The harvested synovium is transported to the outsourced cell-processing facility inside a sterile box. After expansion of the synovial MSCs for several weeks, they can be transported back again to clinics or hospitals for injection. Building and maintaining a cell-processing facility is substantially expensive; therefore, the ability to outsource the synovial MSC expansion step is highly practical for dozens of patients with joint pathology, and this procedure will advance regenerative medicine in this field.

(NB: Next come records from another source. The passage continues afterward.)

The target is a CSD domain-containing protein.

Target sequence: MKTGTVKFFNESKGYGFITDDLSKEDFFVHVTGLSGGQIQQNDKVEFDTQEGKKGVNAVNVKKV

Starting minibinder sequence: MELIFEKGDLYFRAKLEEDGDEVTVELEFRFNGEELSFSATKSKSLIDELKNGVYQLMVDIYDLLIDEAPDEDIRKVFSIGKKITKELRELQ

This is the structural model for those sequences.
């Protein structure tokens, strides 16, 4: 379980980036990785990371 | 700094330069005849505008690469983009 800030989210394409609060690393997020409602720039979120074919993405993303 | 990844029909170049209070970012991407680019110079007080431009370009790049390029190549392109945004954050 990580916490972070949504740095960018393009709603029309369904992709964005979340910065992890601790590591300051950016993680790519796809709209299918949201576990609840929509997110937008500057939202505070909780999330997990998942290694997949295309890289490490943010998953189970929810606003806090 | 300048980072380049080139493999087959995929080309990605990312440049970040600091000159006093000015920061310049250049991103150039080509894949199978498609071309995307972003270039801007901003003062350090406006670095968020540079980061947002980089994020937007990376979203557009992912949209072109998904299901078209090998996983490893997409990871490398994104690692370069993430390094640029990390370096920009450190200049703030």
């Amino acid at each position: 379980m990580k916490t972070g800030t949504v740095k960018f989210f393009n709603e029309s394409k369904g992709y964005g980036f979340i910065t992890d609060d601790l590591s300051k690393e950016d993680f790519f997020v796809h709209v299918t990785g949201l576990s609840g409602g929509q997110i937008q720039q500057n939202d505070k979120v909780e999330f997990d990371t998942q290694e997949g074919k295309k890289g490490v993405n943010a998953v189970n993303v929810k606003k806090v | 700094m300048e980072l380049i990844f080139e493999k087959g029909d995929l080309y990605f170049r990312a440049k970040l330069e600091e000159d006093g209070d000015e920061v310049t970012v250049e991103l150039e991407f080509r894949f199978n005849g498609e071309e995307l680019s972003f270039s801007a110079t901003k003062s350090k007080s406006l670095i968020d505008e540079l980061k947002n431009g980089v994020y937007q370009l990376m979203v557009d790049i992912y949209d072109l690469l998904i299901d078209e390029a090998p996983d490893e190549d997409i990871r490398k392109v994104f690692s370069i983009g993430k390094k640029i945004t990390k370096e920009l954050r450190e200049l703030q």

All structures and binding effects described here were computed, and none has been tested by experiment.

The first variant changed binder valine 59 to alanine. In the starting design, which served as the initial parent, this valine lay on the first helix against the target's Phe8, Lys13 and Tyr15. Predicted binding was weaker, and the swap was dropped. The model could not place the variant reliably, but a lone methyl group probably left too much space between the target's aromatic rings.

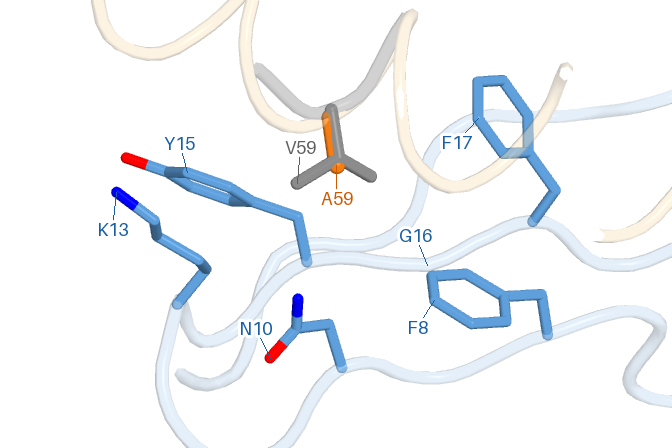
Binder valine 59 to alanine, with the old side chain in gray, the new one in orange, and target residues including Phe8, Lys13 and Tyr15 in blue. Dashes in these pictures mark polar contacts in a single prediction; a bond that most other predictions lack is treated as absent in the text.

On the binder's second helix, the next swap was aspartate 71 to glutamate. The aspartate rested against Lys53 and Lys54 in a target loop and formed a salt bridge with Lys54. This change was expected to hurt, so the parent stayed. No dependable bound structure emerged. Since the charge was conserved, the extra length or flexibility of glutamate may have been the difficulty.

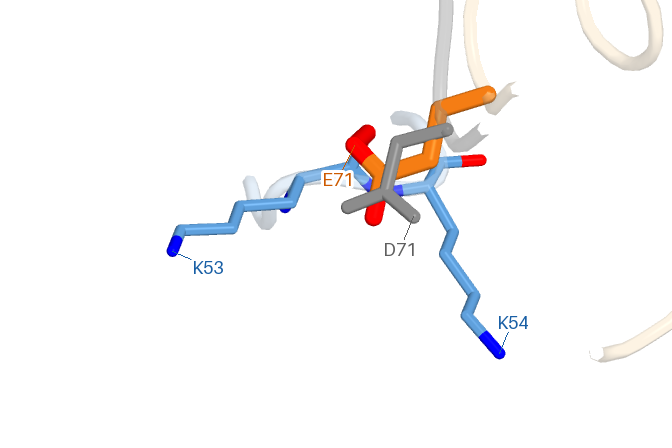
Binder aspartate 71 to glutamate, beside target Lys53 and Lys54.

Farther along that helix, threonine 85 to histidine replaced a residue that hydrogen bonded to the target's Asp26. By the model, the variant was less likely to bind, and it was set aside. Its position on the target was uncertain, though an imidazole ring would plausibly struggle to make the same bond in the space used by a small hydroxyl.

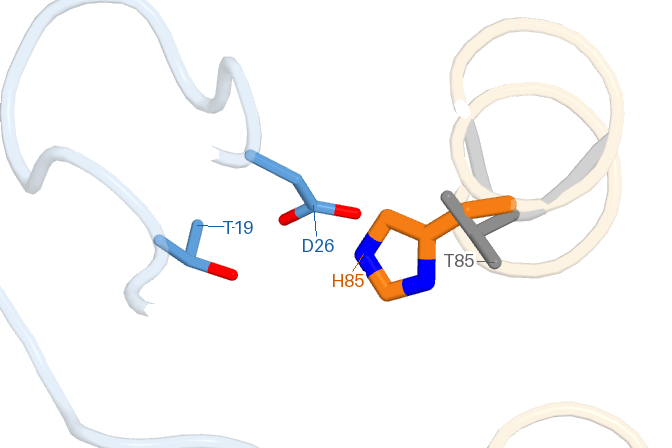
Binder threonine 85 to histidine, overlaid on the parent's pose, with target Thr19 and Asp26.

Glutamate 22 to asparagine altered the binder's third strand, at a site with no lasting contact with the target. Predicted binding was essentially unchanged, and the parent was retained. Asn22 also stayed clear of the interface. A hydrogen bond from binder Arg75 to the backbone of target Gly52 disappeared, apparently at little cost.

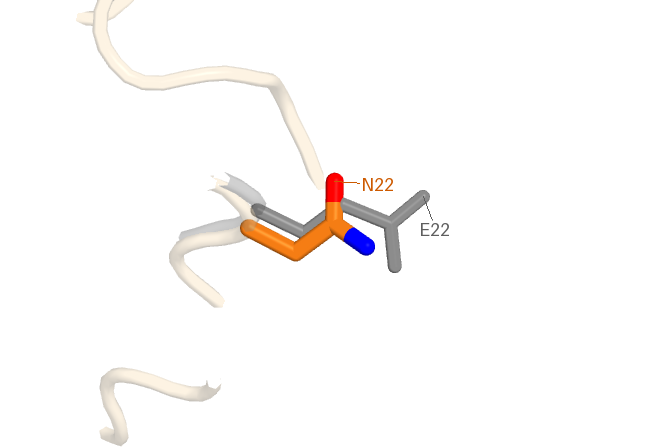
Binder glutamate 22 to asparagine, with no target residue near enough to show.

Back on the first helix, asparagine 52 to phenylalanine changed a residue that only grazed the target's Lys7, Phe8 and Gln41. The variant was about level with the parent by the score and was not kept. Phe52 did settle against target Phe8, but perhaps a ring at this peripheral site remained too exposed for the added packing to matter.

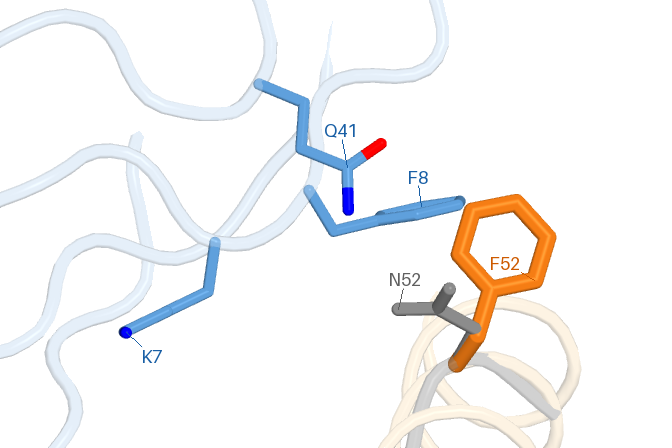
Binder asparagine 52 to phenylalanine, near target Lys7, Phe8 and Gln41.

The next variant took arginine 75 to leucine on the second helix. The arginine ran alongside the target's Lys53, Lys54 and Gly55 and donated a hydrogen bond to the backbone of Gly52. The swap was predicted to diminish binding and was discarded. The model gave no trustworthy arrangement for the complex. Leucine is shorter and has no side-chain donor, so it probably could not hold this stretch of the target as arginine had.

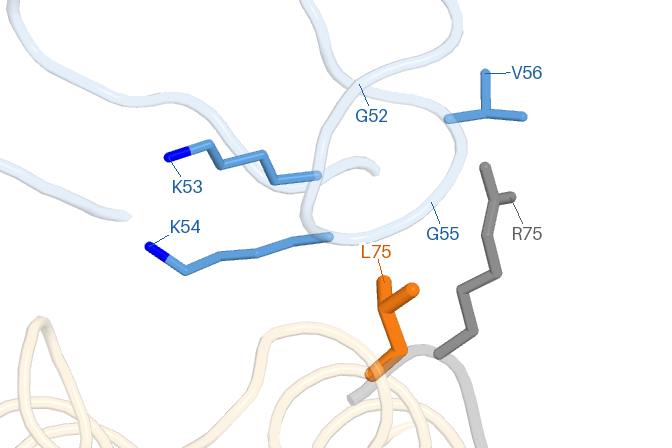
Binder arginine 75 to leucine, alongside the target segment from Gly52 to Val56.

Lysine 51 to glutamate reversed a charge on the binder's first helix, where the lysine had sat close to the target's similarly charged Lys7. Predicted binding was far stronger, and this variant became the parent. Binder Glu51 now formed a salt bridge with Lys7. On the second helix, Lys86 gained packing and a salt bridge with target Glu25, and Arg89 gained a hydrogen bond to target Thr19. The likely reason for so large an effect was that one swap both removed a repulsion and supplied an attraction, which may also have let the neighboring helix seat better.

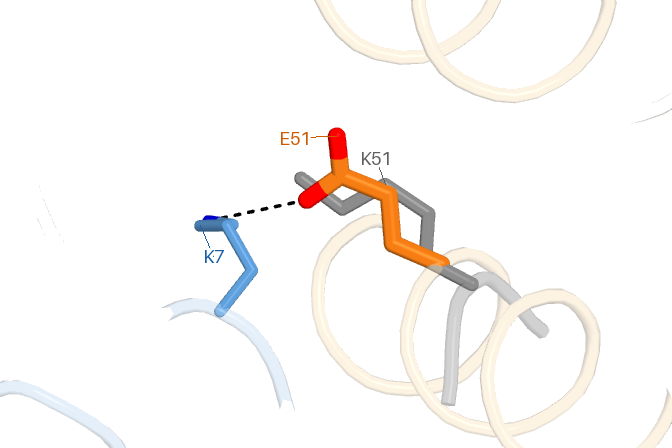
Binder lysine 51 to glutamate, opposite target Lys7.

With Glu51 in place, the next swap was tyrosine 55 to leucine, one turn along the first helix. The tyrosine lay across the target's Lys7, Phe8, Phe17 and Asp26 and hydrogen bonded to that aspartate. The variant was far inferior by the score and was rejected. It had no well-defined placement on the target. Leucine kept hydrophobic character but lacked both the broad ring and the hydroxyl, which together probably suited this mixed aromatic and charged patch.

The main disadvantage of this procedure is the possible risk of hemostasis (Table 2). When using arthroscopy, one option for coagulating a bleeding source is the use of a radiofrequency device; however, stopping bleeding at the synovial harvest site is difficult using this technique, even though no major vessels are distributed in the suprapatellar pouch. Local anesthesia with epinephrine can reduce bleeding, and compression should be applied against unpredictable bleeding. In addition, this procedure should be contraindicated in patients with known complications of hemorrhagic disease or who are taking anticoagulation medications.

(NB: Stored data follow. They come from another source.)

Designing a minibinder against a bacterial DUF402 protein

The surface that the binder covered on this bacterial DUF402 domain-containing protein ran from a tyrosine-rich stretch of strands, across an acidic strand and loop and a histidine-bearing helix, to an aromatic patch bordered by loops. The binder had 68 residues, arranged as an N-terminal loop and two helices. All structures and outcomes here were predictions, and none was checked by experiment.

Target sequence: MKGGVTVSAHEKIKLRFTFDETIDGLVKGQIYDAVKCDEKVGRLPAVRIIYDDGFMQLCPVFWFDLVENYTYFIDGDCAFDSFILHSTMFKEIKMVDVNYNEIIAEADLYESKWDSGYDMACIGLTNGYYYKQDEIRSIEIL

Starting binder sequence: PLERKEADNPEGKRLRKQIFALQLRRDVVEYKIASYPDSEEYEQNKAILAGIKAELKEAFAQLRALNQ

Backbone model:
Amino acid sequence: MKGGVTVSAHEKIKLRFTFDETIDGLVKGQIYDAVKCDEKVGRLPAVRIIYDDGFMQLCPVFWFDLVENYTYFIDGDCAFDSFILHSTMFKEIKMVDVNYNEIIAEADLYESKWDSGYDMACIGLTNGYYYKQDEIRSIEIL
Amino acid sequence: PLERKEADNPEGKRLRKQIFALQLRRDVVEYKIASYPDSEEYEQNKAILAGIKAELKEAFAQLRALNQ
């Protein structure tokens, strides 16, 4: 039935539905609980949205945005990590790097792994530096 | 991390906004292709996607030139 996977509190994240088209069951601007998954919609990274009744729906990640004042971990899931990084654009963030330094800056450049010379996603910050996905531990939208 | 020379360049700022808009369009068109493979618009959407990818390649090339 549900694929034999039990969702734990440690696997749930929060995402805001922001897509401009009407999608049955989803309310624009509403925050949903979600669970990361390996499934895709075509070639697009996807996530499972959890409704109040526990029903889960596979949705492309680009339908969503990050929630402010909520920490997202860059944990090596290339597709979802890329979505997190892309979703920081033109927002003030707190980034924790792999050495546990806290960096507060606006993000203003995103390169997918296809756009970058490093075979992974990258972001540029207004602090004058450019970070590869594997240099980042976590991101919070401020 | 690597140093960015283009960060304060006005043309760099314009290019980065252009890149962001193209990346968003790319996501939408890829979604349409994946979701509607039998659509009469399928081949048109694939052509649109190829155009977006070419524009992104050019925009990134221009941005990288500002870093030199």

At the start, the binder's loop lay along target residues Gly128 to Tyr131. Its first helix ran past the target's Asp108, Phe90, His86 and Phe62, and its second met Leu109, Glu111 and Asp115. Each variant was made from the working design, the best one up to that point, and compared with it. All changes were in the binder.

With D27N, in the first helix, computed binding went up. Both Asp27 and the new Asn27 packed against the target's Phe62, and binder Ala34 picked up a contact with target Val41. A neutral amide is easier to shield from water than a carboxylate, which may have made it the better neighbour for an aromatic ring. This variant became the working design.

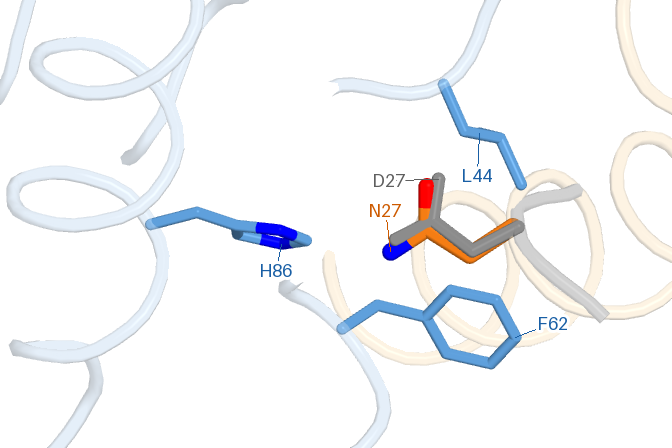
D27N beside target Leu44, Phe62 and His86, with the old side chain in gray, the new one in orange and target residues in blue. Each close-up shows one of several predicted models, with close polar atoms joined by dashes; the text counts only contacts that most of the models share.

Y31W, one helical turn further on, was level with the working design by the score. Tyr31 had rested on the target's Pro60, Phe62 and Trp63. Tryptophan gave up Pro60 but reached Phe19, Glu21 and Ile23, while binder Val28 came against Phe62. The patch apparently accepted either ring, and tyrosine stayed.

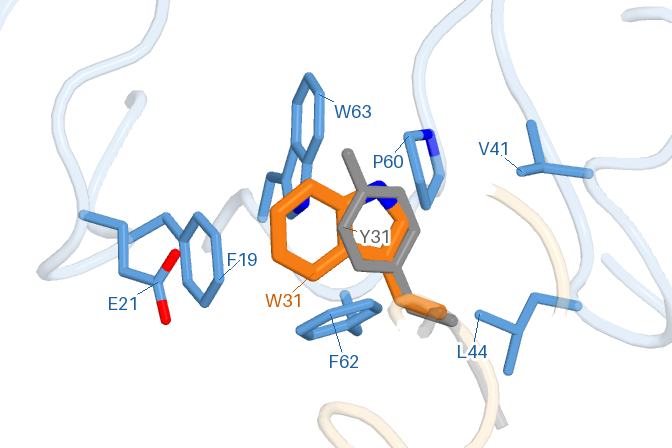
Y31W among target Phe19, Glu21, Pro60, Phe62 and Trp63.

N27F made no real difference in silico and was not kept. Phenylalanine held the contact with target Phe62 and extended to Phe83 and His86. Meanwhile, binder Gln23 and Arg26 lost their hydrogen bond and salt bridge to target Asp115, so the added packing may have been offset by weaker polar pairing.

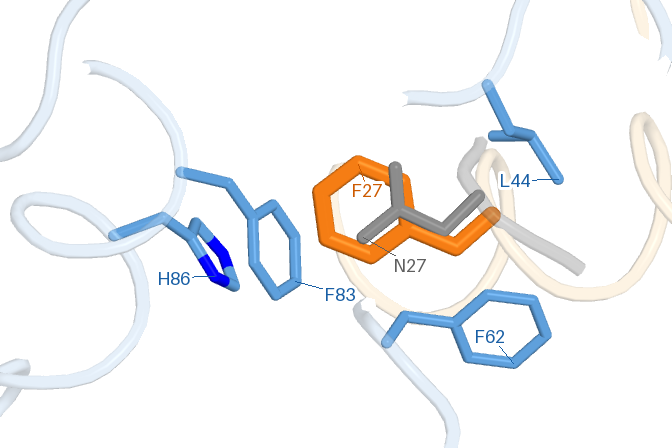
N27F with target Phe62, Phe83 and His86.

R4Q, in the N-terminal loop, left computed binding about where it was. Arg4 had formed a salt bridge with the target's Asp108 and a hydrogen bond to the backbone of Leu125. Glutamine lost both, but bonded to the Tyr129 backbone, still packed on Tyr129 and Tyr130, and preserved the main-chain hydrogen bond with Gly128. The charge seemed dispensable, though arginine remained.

The synovial MSCs described in this paper had the ability to adhere to plastic dishes, form colonies, and differentiate into chondrocytes, adipocytes, and calcification in vitro. They also had a specific surface marker pattern as previously reported.,, These characteristics meet the definition of the criteria for MSCs by the International Society for Cell Therapy. Many clinical cases using autologous MSCs derived from mesenchymal tissues, such as synovium, bone marrow, and adipose tissue, have been reported, but no serious complications, such as tumor formation, have been reported. Clinical cases of autologous synovial MSCs for cartilage damage, meniscus damage, and OA are still insufficient to determine their efficacy. Large-scale prospective comparative studies are needed to overcome this limitation.